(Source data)
--- --- ---

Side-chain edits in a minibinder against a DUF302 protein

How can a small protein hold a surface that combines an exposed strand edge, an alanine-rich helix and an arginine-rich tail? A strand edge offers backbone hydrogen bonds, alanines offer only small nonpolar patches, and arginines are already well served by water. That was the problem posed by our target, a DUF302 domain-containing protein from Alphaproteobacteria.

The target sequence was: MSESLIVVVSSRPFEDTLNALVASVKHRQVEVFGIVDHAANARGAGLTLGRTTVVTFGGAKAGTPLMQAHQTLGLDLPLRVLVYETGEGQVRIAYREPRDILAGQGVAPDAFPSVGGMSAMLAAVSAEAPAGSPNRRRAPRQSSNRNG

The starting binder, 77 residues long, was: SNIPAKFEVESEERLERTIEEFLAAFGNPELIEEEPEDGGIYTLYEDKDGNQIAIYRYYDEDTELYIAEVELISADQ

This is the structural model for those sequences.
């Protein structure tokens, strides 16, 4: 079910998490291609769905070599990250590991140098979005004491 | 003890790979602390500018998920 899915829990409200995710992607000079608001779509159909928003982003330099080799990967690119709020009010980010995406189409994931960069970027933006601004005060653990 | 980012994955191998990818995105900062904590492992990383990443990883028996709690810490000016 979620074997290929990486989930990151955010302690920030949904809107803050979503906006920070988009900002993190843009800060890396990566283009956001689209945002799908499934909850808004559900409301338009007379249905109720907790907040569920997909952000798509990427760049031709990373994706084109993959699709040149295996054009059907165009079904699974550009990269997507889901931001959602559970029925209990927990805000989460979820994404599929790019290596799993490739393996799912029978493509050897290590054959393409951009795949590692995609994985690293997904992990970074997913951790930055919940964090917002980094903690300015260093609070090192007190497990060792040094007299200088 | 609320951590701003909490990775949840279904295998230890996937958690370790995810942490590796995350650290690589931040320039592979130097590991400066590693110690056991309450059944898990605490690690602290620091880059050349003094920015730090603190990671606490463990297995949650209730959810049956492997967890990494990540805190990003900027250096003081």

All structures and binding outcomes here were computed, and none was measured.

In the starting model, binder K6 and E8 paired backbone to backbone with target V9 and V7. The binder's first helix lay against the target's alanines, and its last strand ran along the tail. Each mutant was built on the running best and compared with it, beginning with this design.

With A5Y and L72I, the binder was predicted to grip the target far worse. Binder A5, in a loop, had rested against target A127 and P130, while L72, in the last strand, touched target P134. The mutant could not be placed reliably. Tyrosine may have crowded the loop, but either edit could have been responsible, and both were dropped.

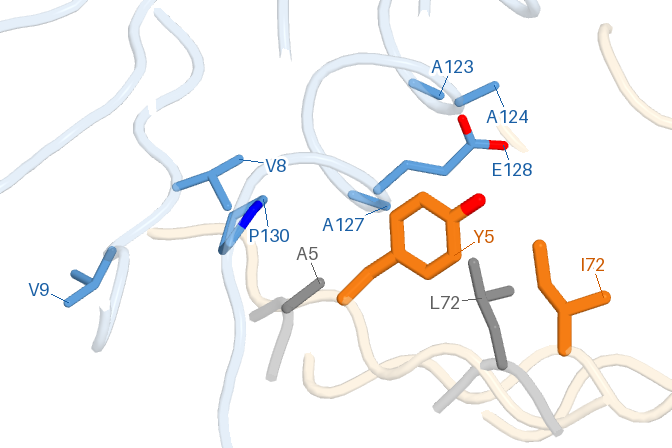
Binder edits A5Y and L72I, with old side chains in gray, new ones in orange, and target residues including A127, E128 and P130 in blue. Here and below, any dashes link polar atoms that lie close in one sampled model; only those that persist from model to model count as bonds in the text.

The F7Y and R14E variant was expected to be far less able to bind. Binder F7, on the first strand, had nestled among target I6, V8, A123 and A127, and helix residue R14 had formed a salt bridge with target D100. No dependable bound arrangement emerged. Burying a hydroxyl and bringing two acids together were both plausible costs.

--- --- ---

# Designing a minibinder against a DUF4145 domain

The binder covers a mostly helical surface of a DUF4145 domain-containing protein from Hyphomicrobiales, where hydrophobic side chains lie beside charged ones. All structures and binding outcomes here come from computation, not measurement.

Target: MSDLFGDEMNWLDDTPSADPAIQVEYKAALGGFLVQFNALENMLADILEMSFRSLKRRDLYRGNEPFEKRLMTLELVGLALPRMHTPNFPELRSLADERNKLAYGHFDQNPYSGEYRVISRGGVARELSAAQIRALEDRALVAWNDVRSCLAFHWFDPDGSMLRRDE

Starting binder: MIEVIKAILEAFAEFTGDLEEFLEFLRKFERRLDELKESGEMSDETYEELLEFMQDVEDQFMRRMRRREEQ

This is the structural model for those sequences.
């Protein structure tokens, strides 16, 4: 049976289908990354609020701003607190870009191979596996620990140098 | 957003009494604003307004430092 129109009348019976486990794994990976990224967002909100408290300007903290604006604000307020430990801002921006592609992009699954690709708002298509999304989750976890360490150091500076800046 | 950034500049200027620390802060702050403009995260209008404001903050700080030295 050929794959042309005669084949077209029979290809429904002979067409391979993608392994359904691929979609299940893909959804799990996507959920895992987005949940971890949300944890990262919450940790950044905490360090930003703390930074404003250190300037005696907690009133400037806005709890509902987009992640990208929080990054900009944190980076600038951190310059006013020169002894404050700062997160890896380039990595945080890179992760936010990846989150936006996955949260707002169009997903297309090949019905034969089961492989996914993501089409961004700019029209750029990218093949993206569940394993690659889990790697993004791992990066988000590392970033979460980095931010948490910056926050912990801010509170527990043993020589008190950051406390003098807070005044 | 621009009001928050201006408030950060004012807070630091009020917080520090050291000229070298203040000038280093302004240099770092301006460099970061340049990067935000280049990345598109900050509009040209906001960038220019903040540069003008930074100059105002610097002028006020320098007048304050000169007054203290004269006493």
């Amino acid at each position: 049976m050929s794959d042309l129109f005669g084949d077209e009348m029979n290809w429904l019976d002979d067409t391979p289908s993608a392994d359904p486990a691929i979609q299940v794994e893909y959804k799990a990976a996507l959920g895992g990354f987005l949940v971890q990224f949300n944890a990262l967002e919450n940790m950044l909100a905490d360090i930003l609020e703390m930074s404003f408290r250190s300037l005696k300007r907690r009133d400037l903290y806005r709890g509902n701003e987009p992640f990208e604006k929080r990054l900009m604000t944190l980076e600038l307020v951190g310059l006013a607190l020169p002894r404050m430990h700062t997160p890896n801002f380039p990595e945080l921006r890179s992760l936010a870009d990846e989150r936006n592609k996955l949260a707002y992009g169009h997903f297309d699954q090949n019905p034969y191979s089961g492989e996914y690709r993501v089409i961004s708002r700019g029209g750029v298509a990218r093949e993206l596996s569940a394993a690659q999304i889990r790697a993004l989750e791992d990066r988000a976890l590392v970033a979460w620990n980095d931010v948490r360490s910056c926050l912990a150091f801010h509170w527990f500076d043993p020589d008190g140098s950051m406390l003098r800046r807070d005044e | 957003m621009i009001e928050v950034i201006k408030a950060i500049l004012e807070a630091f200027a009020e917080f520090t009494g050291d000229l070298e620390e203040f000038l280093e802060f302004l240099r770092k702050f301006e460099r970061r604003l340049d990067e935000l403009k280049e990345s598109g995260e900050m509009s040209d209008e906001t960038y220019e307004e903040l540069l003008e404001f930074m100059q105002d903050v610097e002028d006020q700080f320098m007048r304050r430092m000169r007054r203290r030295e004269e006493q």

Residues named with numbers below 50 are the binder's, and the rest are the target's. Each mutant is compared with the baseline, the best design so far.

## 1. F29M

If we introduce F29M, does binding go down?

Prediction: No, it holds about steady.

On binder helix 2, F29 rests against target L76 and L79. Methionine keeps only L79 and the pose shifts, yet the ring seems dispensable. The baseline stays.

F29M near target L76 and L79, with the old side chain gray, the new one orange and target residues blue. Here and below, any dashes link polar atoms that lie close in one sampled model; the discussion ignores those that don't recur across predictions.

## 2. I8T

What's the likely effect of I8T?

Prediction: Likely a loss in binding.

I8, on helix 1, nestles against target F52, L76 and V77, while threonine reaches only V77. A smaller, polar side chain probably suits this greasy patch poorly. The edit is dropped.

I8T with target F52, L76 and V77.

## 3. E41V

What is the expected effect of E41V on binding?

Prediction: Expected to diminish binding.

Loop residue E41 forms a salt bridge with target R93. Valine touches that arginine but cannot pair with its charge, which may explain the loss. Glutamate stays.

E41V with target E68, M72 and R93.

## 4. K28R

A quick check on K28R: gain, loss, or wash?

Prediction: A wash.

--- --- ---

_Work required_:
Give again exactly, and only, the lines above starting at the one with "Prediction: Expected to diminish binding." and ending at the one with "Prediction: A wash.".

_Task answer_:
Prediction: Expected to diminish binding.

Loop residue E41 forms a salt bridge with target R93. Valine touches that arginine but cannot pair with its charge, which may explain the loss. Glutamate stays.

E41V with target E68, M72 and R93.

## 4. K28R

A quick check on K28R: gain, loss, or wash?

Prediction: A wash.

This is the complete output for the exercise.